La guerra alla droga non funziona
L'ennesima bocciatura della cinquantennale severissima dottrina statunitense è arrivata dai maggiori esperti mondiali di AIDS
Quando negli Stati Uniti si parla di guerra alla droga – “war on drugs” – non si fa riferimento genericamente al tema della lotta alla diffusione delle sostanze stupefacenti bensì a una ben precisa campagna del governo americano con l’obiettivo di smantellare il mercato della droga, specie quello del continente americano, grazie a una serie di politiche repressive volte a scoraggiare la produzione, la distribuzione e il consumo di droga. E si tratta di una “guerra” che va avanti ormai da diverso tempo, se si tiene in considerazione che la dizione “war on drugs” fu usata per la prima volta dal presidente Nixon nel 1971.
Negli ultimi anni, la dottrina statunitense sulla guerra alla droga è stata largamente criticata: fino a questo momento, infatti, l’ingente sforzo politico e militare ha prodotto sì un vasto numero di fermi e arresti – spesso anche ai danni di semplici consumatori, e non solo di spacciatori – ma non ha in alcun modo ostacolato né l’espansione del mercato degli stupefacenti nel continente americano né la diffusione del loro utilizzo. L’ennesima bocciatura è arrivata ieri da parte di alcuni dei maggiori esperti mondiali di AIDS, riuniti a Vienna per la 18sima conferenza internazionale sull’AIDS, che nella loro dichiarazione conclusiva hanno giudicato la guerra alla droga “un fallimento cinquantennale” e hanno chiesto che l’intero impianto strategico venga rivisto.
Uno dice: che c’entra l’AIDS con la lotta alla droga.

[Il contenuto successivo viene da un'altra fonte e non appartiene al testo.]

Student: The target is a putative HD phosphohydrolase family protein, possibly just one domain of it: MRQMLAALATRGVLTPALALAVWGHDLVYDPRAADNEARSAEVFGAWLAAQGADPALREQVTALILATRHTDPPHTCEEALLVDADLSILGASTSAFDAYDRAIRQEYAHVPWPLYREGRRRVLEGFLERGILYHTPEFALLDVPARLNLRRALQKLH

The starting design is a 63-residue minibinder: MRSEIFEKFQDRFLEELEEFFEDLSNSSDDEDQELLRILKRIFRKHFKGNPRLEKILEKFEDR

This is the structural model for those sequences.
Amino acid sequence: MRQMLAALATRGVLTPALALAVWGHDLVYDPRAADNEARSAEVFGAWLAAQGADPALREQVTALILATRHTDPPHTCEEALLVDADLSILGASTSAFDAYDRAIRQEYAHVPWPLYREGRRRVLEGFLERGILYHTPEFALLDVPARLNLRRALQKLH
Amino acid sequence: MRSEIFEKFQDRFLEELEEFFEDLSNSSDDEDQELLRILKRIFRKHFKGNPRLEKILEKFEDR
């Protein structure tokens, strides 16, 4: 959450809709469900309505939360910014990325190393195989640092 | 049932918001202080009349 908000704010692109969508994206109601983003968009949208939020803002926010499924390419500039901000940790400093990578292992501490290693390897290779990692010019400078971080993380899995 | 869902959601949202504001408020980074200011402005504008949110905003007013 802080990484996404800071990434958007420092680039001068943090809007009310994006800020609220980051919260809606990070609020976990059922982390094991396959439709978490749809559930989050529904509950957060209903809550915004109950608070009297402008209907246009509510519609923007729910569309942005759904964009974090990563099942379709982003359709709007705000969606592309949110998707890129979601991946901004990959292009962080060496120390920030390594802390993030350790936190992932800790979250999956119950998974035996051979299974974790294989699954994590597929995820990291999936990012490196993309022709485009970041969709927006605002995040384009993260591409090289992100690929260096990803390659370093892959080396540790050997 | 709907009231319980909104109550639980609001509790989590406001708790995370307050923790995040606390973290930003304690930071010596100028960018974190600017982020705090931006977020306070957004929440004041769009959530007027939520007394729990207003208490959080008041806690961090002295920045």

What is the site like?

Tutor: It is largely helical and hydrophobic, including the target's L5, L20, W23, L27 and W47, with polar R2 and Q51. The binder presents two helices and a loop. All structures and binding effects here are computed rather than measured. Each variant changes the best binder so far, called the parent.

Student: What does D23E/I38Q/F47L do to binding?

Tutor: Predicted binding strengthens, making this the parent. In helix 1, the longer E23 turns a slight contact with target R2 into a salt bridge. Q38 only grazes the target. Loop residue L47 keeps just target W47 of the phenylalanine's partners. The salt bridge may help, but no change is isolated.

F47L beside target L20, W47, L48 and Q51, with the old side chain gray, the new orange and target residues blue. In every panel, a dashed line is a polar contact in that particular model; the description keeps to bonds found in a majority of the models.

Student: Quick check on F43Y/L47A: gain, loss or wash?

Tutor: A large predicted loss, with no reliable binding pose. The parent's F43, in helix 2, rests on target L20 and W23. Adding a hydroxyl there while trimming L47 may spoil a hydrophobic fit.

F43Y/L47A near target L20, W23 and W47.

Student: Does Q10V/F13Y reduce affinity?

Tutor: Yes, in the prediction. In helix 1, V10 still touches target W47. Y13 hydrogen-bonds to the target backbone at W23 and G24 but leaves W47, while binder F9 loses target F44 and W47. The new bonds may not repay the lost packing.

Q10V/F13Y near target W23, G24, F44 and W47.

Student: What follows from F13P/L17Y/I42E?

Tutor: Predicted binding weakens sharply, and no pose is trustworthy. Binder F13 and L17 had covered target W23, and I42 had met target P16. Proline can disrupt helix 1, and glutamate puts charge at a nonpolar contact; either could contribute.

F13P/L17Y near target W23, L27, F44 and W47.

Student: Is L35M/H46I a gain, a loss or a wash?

In realtà c’entra eccome, visto che la dipendenza da sostanze stupefacenti – in particolar modo dall’eroina, per ovvi motivi – è strettamente legata alla diffusione della malattia. In molti hanno ricordato come l’approccio del Portogallo, che dieci anni fa ha legalizzato il possesso di qualsiasi droga – cocaina ed eroina compresa – se in una determinata quantità, ha permesso di ottenere risultati rilevanti: dieci anni dopo la percentuale di nuovi malati di AIDS si è dimezzata, i morti per overdose si sono enormemente ridotti così come l’utilizzo di droghe tra gli adolescenti, e molti tossicodipendenti in più si sono rivolti alle istituzioni in cerca di soccorso.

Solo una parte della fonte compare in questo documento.